[Exercise aim]: Print every entry exactly once more, omitting each picture.

[Data provided]

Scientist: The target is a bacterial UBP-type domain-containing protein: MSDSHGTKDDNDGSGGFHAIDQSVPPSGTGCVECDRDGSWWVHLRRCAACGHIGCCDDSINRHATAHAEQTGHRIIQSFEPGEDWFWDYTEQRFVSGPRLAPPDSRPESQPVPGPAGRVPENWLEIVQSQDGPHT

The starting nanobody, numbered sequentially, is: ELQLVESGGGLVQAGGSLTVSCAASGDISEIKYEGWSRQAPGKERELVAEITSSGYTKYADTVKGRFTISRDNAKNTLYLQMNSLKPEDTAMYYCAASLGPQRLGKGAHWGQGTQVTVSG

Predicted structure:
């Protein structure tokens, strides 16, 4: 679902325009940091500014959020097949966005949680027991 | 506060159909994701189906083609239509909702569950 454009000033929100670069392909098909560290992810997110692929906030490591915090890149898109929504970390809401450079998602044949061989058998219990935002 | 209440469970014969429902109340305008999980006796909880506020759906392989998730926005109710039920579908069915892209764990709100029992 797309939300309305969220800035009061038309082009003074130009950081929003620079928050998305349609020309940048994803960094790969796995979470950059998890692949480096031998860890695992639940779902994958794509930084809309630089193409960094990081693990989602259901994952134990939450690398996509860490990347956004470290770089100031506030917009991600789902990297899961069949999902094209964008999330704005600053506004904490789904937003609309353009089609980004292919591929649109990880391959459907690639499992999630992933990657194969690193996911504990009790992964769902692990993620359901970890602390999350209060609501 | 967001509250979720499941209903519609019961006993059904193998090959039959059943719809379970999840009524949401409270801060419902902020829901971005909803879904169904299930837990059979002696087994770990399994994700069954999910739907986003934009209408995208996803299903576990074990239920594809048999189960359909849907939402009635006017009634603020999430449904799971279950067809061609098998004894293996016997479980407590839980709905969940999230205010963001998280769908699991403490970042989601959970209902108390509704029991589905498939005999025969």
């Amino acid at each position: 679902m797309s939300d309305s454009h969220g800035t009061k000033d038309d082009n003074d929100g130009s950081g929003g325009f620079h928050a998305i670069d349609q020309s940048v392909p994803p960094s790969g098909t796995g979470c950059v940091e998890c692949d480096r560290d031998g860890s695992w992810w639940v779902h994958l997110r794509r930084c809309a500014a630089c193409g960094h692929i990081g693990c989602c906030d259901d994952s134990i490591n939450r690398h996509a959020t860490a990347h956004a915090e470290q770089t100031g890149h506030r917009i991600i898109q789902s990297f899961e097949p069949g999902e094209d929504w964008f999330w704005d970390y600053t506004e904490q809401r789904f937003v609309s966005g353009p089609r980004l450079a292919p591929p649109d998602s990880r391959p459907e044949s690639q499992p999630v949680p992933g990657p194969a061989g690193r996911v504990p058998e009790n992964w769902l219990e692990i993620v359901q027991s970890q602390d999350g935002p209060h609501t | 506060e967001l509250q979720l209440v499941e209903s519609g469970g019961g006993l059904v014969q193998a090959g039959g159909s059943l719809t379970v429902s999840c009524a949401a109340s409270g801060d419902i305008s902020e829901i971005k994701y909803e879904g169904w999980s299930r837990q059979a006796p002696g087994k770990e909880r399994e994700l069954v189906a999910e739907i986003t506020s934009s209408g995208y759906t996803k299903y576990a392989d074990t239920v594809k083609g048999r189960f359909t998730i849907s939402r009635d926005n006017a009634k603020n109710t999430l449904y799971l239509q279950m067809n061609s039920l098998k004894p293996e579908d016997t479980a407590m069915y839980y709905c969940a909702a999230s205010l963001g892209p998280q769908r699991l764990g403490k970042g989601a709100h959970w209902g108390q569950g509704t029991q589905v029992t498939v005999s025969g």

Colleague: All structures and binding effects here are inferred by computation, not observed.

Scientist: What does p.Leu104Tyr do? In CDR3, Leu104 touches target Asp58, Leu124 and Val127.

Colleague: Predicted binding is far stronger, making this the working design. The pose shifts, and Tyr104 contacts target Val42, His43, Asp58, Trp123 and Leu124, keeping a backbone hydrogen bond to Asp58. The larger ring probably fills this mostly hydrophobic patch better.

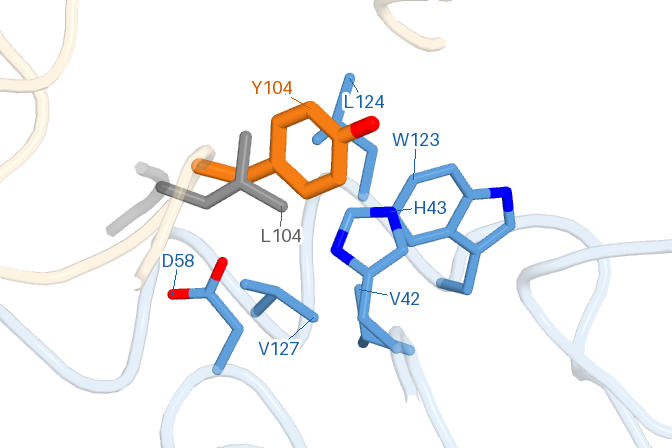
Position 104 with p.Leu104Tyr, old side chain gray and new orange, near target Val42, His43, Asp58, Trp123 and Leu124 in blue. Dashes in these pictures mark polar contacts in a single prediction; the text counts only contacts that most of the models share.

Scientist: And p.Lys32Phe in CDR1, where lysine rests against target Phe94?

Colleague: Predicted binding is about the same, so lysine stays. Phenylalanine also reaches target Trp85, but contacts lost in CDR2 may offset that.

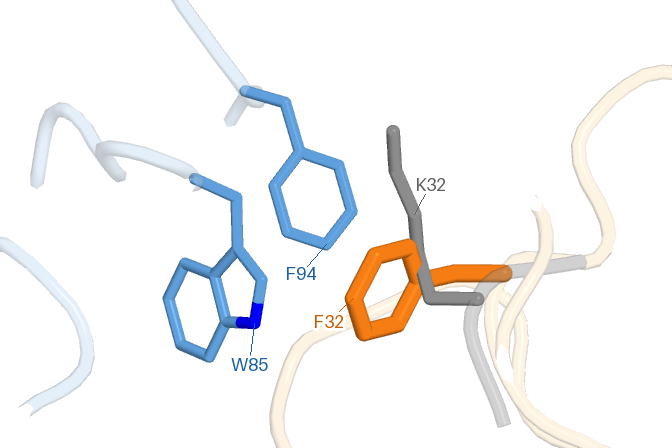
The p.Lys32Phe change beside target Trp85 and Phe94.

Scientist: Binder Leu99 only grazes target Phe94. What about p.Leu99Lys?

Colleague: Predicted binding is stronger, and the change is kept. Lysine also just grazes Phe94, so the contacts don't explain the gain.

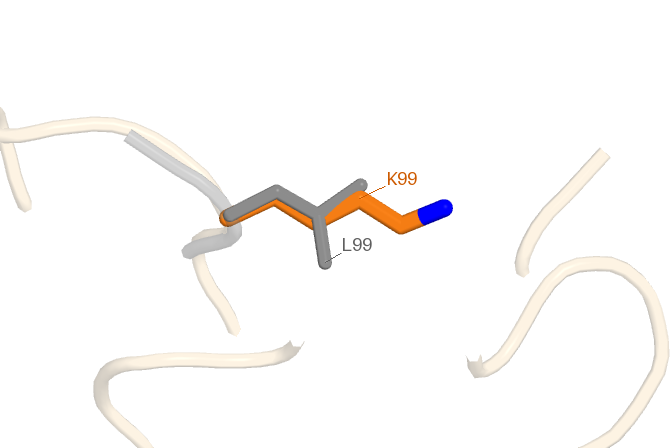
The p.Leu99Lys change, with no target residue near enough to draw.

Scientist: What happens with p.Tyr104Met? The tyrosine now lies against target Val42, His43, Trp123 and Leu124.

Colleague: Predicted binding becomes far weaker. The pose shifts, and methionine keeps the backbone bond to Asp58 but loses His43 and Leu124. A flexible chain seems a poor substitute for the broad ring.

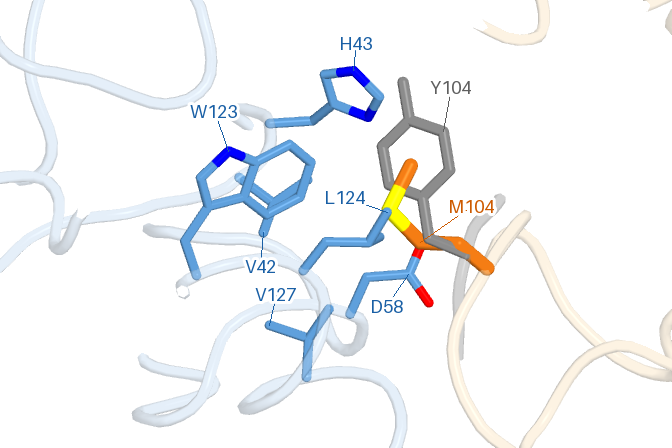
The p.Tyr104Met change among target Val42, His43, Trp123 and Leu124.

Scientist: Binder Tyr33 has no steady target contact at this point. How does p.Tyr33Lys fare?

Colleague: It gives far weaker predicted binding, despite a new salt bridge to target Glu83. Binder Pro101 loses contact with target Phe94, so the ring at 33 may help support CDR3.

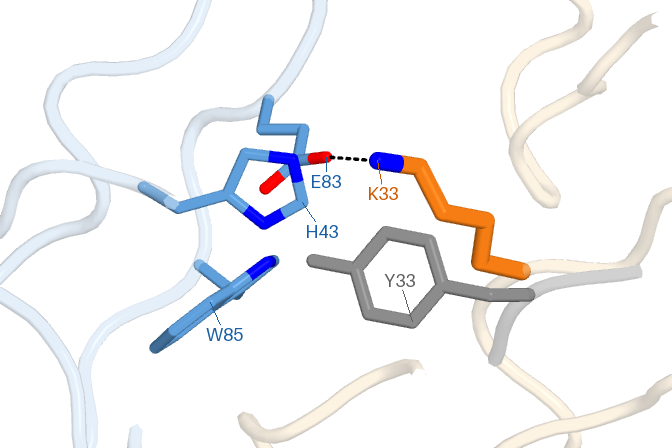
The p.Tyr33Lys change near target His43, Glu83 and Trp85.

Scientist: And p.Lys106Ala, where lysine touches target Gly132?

[/Data provided]

[Answer space]:
Scientist: The target is a bacterial UBP-type domain-containing protein: MSDSHGTKDDNDGSGGFHAIDQSVPPSGTGCVECDRDGSWWVHLRRCAACGHIGCCDDSINRHATAHAEQTGHRIIQSFEPGEDWFWDYTEQRFVSGPRLAPPDSRPESQPVPGPAGRVPENWLEIVQSQDGPHT

The starting nanobody, numbered sequentially, is: ELQLVESGGGLVQAGGSLTVSCAASGDISEIKYEGWSRQAPGKERELVAEITSSGYTKYADTVKGRFTISRDNAKNTLYLQMNSLKPEDTAMYYCAASLGPQRLGKGAHWGQGTQVTVSG

Predicted structure:
């Protein structure tokens, strides 16, 4: 679902325009940091500014959020097949966005949680027991 | 506060159909994701189906083609239509909702569950 454009000033929100670069392909098909560290992810997110692929906030490591915090890149898109929504970390809401450079998602044949061989058998219990935002 | 209440469970014969429902109340305008999980006796909880506020759906392989998730926005109710039920579908069915892209764990709100029992 797309939300309305969220800035009061038309082009003074130009950081929003620079928050998305349609020309940048994803960094790969796995979470950059998890692949480096031998860890695992639940779902994958794509930084809309630089193409960094990081693990989602259901994952134990939450690398996509860490990347956004470290770089100031506030917009991600789902990297899961069949999902094209964008999330704005600053506004904490789904937003609309353009089609980004292919591929649109990880391959459907690639499992999630992933990657194969690193996911504990009790992964769902692990993620359901970890602390999350209060609501 | 967001509250979720499941209903519609019961006993059904193998090959039959059943719809379970999840009524949401409270801060419902902020829901971005909803879904169904299930837990059979002696087994770990399994994700069954999910739907986003934009209408995208996803299903576990074990239920594809048999189960359909849907939402009635006017009634603020999430449904799971279950067809061609098998004894293996016997479980407590839980709905969940999230205010963001998280769908699991403490970042989601959970209902108390509704029991589905498939005999025969």
């Amino acid at each position: 679902m797309s939300d309305s454009h969220g800035t009061k000033d038309d082009n003074d929100g130009s950081g929003g325009f620079h928050a998305i670069d349609q020309s940048v392909p994803p960094s790969g098909t796995g979470c950059v940091e998890c692949d480096r560290d031998g860890s695992w992810w639940v779902h994958l997110r794509r930084c809309a500014a630089c193409g960094h692929i990081g693990c989602c906030d259901d994952s134990i490591n939450r690398h996509a959020t860490a990347h956004a915090e470290q770089t100031g890149h506030r917009i991600i898109q789902s990297f899961e097949p069949g999902e094209d929504w964008f999330w704005d970390y600053t506004e904490q809401r789904f937003v609309s966005g353009p089609r980004l450079a292919p591929p649109d998602s990880r391959p459907e044949s690639q499992p999630v949680p992933g990657p194969a061989g690193r996911v504990p058998e009790n992964w769902l219990e692990i993620v359901q027991s970890q602390d999350g935002p209060h609501t | 506060e967001l509250q979720l209440v499941e209903s519609g469970g019961g006993l059904v014969q193998a090959g039959g159909s059943l719809t379970v429902s999840c009524a949401a109340s409270g801060d419902i305008s902020e829901i971005k994701y909803e879904g169904w999980s299930r837990q059979a006796p002696g087994k770990e909880r399994e994700l069954v189906a999910e739907i986003t506020s934009s209408g995208y759906t996803k299903y576990a392989d074990t239920v594809k083609g048999r189960f359909t998730i849907s939402r009635d926005n006017a009634k603020n109710t999430l449904y799971l239509q279950m067809n061609s039920l098998k004894p293996e579908d016997t479980a407590m069915y839980y709905c969940a909702a999230s205010l963001g892209p998280q769908r699991l764990g403490k970042g989601a709100h959970w209902g108390q569950g509704t029991q589905v029992t498939v005999s025969g």

Colleague: All structures and binding effects here are inferred by computation, not observed.

Scientist: What does p.Leu104Tyr do? In CDR3, Leu104 touches target Asp58, Leu124 and Val127.

Colleague: Predicted binding is far stronger, making this the working design. The pose shifts, and Tyr104 contacts target Val42, His43, Asp58, Trp123 and Leu124, keeping a backbone hydrogen bond to Asp58. The larger ring probably fills this mostly hydrophobic patch better.

Position 104 with p.Leu104Tyr, old side chain gray and new orange, near target Val42, His43, Asp58, Trp123 and Leu124 in blue. Dashes in these pictures mark polar contacts in a single prediction; the text counts only contacts that most of the models share.

Scientist: And p.Lys32Phe in CDR1, where lysine rests against target Phe94?

Colleague: Predicted binding is about the same, so lysine stays. Phenylalanine also reaches target Trp85, but contacts lost in CDR2 may offset that.

The p.Lys32Phe change beside target Trp85 and Phe94.

Scientist: Binder Leu99 only grazes target Phe94. What about p.Leu99Lys?

Colleague: Predicted binding is stronger, and the change is kept. Lysine also just grazes Phe94, so the contacts don't explain the gain.

The p.Leu99Lys change, with no target residue near enough to draw.

Scientist: What happens with p.Tyr104Met? The tyrosine now lies against target Val42, His43, Trp123 and Leu124.

Colleague: Predicted binding becomes far weaker. The pose shifts, and methionine keeps the backbone bond to Asp58 but loses His43 and Leu124. A flexible chain seems a poor substitute for the broad ring.

The p.Tyr104Met change among target Val42, His43, Trp123 and Leu124.

Scientist: Binder Tyr33 has no steady target contact at this point. How does p.Tyr33Lys fare?

Colleague: It gives far weaker predicted binding, despite a new salt bridge to target Glu83. Binder Pro101 loses contact with target Phe94, so the ring at 33 may help support CDR3.

The p.Tyr33Lys change near target His43, Glu83 and Trp85.

Scientist: And p.Lys106Ala, where lysine touches target Gly132?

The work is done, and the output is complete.